Но возвращаюсь к своему рассказу, прерванному этим вынужденным разъяснением всяких недоразумений и небылиц, скопившихся вокруг "Мира искусства".
Я так вошел в круг интересов "Мира искусства", что на первых порах забыл о существовании "Нивы" и Маркса, который, как мне казалось, едва ли простил мне мое нежелание выполнять договорные условия. По крайней мере, я считал, что после явно свинского с моей стороны отношения к его предупредительности и трогательной заботливости ко мне он имел все основания махнуть на меня рукой. Я был очень смущен, когда при первой же случайной встрече он обнял меня, как старого друга, пожурил за то, что я до сих пор не зашел к нему. Милый старик тронул меня до глубины души, и я в один из ближайших вечеров зашел к нему. Как будто ничего не изменилось - я такой же близкий и родной в его семье, как и раньше.

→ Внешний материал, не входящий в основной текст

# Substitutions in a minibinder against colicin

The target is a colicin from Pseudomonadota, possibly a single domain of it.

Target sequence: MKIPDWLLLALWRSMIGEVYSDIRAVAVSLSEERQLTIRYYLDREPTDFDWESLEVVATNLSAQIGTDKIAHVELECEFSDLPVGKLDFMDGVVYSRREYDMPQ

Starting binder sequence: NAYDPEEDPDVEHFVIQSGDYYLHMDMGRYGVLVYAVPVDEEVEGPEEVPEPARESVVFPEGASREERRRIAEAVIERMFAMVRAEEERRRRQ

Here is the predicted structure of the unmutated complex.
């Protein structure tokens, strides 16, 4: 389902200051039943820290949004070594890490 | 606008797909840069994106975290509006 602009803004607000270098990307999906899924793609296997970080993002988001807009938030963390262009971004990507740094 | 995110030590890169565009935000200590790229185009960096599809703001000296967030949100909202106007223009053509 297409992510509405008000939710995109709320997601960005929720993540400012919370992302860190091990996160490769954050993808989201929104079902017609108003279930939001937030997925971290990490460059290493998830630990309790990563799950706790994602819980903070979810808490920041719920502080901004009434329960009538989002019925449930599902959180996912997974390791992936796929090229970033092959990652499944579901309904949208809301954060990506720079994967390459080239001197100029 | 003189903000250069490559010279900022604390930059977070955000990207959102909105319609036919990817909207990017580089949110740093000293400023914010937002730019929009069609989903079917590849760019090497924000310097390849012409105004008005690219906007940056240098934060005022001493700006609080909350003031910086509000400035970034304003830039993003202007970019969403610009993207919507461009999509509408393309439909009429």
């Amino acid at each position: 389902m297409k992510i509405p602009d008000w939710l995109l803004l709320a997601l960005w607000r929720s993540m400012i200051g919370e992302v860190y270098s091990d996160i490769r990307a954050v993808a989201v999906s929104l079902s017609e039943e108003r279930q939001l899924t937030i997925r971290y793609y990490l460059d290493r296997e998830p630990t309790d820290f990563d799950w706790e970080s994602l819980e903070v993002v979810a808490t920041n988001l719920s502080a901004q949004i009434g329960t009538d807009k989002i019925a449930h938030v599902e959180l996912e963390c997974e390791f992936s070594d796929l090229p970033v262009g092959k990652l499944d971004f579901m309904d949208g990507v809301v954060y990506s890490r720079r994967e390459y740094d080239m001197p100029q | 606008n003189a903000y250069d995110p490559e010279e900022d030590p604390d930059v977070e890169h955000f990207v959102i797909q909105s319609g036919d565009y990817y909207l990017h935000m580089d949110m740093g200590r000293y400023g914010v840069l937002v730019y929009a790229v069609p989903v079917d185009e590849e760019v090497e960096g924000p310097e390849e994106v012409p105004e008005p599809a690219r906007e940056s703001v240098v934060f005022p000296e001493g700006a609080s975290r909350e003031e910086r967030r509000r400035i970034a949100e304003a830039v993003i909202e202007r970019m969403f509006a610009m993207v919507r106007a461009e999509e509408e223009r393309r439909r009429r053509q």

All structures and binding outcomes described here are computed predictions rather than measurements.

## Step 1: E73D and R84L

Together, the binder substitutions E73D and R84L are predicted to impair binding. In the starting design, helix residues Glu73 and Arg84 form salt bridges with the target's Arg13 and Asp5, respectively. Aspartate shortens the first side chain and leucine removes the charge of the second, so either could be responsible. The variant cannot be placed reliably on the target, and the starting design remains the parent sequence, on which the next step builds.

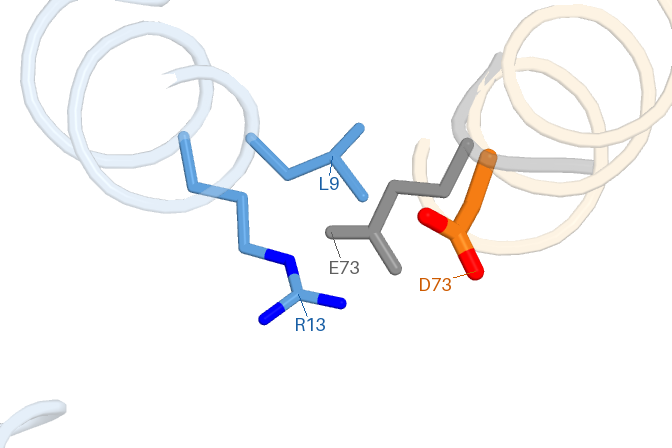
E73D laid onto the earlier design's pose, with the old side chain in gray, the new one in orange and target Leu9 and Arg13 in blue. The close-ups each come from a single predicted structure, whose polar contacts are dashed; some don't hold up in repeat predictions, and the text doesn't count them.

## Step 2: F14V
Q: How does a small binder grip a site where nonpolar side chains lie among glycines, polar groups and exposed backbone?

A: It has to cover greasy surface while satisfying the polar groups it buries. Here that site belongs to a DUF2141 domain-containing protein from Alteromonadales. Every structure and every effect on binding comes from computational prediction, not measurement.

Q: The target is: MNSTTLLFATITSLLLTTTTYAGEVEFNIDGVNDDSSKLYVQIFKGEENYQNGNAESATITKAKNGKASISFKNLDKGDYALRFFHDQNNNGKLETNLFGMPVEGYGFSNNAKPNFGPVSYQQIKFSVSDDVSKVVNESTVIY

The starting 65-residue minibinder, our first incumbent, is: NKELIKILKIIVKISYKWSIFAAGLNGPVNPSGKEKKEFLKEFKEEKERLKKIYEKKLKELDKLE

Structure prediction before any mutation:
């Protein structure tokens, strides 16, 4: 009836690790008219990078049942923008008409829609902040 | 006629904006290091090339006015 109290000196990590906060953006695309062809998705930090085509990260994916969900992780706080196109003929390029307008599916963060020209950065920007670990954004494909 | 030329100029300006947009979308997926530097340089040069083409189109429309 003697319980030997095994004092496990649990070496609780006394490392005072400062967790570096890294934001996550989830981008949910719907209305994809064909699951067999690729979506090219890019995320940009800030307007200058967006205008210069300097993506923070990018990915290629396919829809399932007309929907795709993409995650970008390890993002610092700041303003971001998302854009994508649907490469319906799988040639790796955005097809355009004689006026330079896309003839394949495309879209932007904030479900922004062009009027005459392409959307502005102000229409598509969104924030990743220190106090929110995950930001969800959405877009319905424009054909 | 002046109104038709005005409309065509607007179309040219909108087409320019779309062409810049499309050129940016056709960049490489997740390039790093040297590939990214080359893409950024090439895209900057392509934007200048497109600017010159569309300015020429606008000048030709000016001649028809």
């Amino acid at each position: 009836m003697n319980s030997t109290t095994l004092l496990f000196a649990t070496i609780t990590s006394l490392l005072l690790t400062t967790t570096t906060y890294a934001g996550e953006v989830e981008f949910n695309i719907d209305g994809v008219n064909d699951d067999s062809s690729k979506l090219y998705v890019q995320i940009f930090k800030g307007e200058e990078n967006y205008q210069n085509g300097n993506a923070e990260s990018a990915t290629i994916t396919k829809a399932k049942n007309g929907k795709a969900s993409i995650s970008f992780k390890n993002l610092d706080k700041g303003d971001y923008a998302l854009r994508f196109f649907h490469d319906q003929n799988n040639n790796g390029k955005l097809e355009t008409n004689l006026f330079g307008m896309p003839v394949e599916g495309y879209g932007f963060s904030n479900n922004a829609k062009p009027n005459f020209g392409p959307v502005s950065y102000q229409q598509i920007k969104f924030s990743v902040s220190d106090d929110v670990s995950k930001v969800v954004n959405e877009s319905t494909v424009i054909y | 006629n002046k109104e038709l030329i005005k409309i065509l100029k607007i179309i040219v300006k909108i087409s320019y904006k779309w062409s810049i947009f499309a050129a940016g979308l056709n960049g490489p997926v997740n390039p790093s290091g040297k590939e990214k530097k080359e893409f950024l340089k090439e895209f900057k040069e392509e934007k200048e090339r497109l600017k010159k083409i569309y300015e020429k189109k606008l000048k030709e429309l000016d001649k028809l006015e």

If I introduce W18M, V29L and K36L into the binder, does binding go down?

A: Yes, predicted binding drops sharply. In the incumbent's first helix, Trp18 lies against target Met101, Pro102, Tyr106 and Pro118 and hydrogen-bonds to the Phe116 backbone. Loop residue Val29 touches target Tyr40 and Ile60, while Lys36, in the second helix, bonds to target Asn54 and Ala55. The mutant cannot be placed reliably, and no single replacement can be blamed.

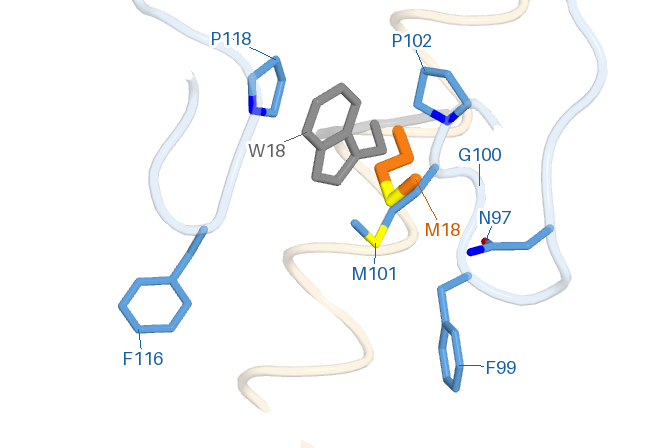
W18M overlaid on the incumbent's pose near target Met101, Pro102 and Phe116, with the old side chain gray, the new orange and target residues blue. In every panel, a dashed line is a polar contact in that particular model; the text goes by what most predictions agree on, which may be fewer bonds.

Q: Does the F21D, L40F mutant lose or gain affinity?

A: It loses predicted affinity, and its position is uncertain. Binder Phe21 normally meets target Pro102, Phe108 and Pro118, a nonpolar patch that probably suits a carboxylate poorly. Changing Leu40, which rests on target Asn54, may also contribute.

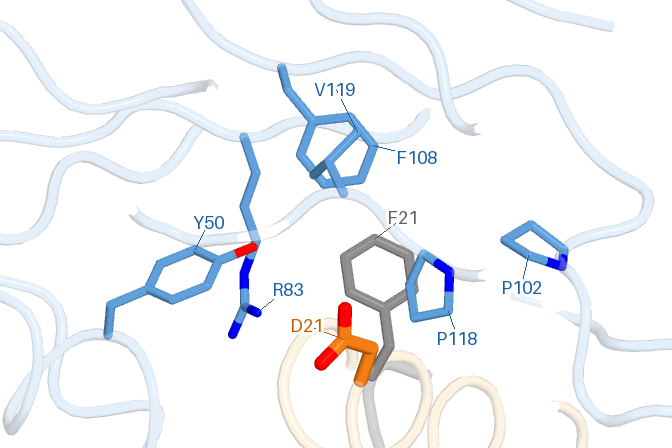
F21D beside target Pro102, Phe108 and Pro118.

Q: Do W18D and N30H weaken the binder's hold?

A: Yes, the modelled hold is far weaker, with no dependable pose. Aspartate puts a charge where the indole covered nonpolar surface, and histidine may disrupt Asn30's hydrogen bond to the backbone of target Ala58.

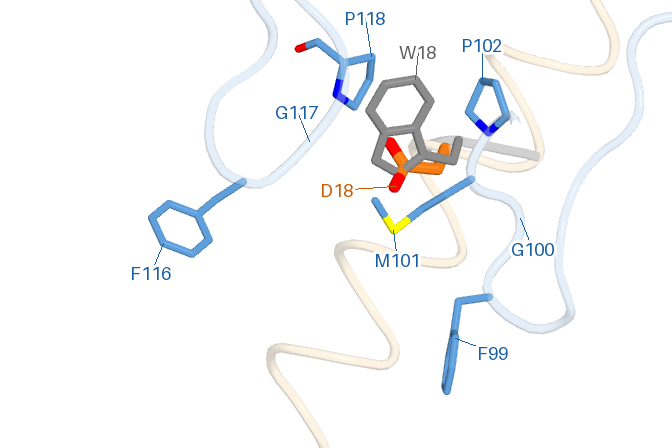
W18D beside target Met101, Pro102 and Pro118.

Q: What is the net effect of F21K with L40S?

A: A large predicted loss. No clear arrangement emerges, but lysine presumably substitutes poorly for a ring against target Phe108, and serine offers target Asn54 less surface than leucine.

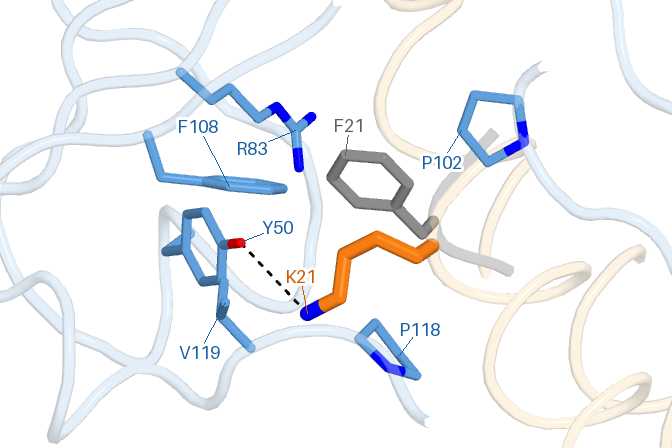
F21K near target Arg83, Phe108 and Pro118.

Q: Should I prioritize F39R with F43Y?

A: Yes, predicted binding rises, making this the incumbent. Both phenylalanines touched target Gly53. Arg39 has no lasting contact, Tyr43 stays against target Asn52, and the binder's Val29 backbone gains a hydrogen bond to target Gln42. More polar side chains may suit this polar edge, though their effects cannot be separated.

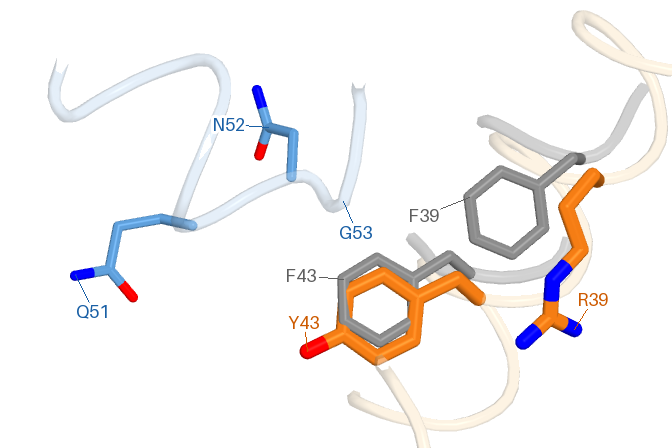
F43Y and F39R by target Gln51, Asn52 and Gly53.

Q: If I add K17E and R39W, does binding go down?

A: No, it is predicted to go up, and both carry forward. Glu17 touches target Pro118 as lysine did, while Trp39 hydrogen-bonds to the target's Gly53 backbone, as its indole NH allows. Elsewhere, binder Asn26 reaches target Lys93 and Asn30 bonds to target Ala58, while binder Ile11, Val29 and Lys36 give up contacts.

Женившись на Лидии Филипповне Совиной, дочери захудалого генерала, бьющей вдвое моложе Маркса и когда-то служившей в его конторе, он приобрел в ней неплохую и верную жену, которая умела вести дом в стиле, отвечавшем положению мужа, а после его смерти также умела продолжать все издательское дело, завещанное ей безраздельно, за отсутствием детей и близких родных в Германии. У нее находили, как водится, много несуществующих недостатков, действительные же были невелики.
Ко времени моего возвращения в Петербург у Марксов бывали журфиксы, на которые съезжались все видные литераторы и бывал всякий чиновный и сановный люд. Неизменным гостем был здесь А.Ф.Кони, с которым мы с Марксом и поэтом В.Л.Величко составляли постоянную партию в винт.

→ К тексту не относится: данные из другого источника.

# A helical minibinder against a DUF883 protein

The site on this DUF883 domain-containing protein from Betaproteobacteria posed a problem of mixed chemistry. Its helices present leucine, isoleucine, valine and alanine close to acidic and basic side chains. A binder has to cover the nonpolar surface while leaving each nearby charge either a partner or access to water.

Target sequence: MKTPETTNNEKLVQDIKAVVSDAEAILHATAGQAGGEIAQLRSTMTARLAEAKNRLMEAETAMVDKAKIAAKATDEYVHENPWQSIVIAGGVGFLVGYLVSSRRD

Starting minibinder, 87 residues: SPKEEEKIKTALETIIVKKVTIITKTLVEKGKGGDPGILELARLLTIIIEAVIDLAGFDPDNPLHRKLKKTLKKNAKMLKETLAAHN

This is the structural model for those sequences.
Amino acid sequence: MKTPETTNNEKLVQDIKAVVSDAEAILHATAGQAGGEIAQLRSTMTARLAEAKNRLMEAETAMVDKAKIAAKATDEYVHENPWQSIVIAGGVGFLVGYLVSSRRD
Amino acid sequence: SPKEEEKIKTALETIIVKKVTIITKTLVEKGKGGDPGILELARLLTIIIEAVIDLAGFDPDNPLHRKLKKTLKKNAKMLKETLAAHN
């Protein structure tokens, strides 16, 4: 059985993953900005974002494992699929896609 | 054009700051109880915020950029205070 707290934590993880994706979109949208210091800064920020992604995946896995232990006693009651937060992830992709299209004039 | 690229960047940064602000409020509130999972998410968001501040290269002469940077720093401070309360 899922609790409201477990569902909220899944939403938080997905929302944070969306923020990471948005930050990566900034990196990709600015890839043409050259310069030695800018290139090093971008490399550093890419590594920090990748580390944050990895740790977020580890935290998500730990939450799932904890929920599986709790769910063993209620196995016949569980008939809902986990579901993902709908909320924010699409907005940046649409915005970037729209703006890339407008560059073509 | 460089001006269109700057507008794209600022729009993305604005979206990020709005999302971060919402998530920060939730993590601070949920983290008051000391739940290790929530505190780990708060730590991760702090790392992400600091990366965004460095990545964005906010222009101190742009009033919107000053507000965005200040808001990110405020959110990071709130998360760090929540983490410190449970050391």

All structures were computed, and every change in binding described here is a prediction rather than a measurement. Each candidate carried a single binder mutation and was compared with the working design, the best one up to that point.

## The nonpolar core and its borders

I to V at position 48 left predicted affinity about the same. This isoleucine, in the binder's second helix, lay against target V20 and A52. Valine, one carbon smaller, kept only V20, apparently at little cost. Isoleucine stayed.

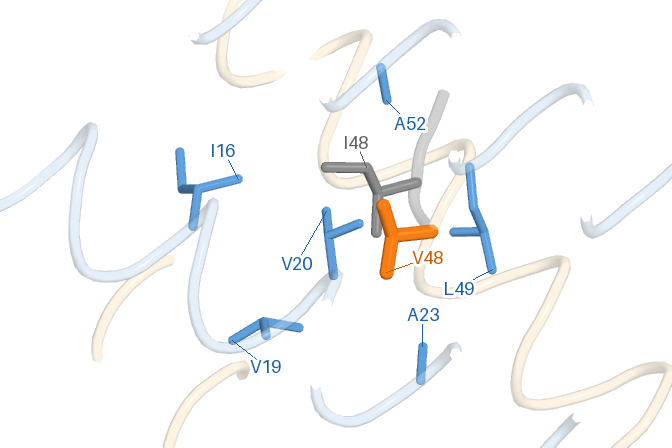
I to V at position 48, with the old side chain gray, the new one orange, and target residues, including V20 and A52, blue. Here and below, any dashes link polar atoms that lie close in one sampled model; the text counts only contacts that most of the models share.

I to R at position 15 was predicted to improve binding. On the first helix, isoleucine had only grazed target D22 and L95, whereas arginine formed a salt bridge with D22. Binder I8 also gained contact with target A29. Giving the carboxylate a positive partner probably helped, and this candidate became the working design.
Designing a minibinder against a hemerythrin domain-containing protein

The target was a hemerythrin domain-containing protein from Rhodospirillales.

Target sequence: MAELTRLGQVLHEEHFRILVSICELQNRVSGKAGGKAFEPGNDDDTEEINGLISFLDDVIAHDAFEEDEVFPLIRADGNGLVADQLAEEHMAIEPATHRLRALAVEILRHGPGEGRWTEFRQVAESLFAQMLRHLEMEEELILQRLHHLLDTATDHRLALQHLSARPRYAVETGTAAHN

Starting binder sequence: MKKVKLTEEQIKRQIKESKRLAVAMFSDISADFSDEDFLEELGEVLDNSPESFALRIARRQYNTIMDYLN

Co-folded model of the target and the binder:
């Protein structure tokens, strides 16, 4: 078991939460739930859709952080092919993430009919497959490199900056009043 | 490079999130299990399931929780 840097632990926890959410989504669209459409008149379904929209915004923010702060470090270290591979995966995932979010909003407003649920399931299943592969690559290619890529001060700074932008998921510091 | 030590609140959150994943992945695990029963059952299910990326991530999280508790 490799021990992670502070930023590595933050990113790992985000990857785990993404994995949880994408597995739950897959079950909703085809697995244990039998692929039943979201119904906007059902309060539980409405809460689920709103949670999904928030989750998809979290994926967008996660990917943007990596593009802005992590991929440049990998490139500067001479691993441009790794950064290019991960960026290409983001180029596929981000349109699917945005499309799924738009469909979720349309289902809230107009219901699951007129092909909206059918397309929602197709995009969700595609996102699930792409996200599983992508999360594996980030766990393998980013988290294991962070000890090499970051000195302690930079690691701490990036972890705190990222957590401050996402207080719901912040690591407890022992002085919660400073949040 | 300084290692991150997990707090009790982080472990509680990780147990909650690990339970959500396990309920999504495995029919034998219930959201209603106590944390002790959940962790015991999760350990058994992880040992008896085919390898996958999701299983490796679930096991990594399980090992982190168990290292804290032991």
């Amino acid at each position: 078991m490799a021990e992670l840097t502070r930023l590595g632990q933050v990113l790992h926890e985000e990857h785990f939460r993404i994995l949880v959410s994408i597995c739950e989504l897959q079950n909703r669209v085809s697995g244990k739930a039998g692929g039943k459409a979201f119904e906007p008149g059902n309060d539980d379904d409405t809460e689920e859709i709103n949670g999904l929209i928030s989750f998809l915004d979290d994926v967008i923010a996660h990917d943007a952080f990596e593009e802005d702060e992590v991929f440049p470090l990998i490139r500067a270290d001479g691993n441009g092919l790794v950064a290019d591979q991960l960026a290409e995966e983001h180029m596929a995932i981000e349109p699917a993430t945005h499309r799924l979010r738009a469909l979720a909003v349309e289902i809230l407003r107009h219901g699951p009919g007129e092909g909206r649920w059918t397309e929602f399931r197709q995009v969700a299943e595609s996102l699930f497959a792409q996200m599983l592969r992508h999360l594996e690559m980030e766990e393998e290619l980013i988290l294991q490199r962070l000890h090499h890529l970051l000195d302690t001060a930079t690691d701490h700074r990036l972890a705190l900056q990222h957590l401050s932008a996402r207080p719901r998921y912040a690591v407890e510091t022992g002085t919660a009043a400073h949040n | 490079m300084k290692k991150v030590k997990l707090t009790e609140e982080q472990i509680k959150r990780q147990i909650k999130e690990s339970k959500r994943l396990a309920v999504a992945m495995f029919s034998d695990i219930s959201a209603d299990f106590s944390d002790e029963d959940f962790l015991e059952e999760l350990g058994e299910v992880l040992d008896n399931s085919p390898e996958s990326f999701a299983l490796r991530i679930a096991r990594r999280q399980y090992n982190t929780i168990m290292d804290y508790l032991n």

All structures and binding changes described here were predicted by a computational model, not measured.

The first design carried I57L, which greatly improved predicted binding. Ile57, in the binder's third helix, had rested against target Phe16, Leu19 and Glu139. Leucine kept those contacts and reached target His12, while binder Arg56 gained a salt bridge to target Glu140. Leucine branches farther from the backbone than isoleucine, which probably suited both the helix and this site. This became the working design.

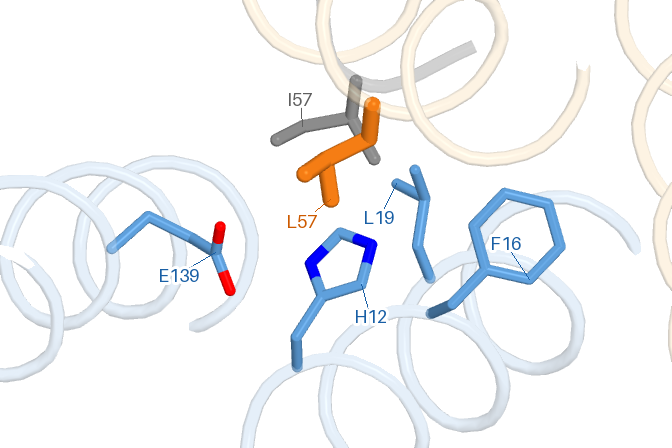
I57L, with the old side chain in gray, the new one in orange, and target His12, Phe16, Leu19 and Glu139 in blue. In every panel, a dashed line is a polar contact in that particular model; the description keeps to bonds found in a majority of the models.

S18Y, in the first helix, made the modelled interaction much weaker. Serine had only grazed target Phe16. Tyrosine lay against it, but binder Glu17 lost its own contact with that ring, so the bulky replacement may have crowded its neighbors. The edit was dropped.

В то время Маркс собирался переиздать "Историю искусства" Гнедича, Чтобы дать ее в виде приложения к "Ниве". Он не придумал ничего лучшего, как предложить мне переработать ее, дополнив новыми иллюстрациями и выпустив под моей редакцией. Я отказался от этого предложения, указав Марксу На неприличие самой мысли перекраивать мне Гнедича, тем более что с Петром Петровичем мы были с давних пор, еще со времени "Стрекозы", друзьями. Он был к тому же жив и развивал кипучую деятельность. Маркс сказал мне, что Гнедич самым решительным образом отклонил сделанное ему предложение и сам указал на меня. Я все-таки не согласился, после чего Маркс стал уговаривать меня взяться за написание новой истории. Я просил дать мне срок, чтобы взвесить его предложение со всех сторон.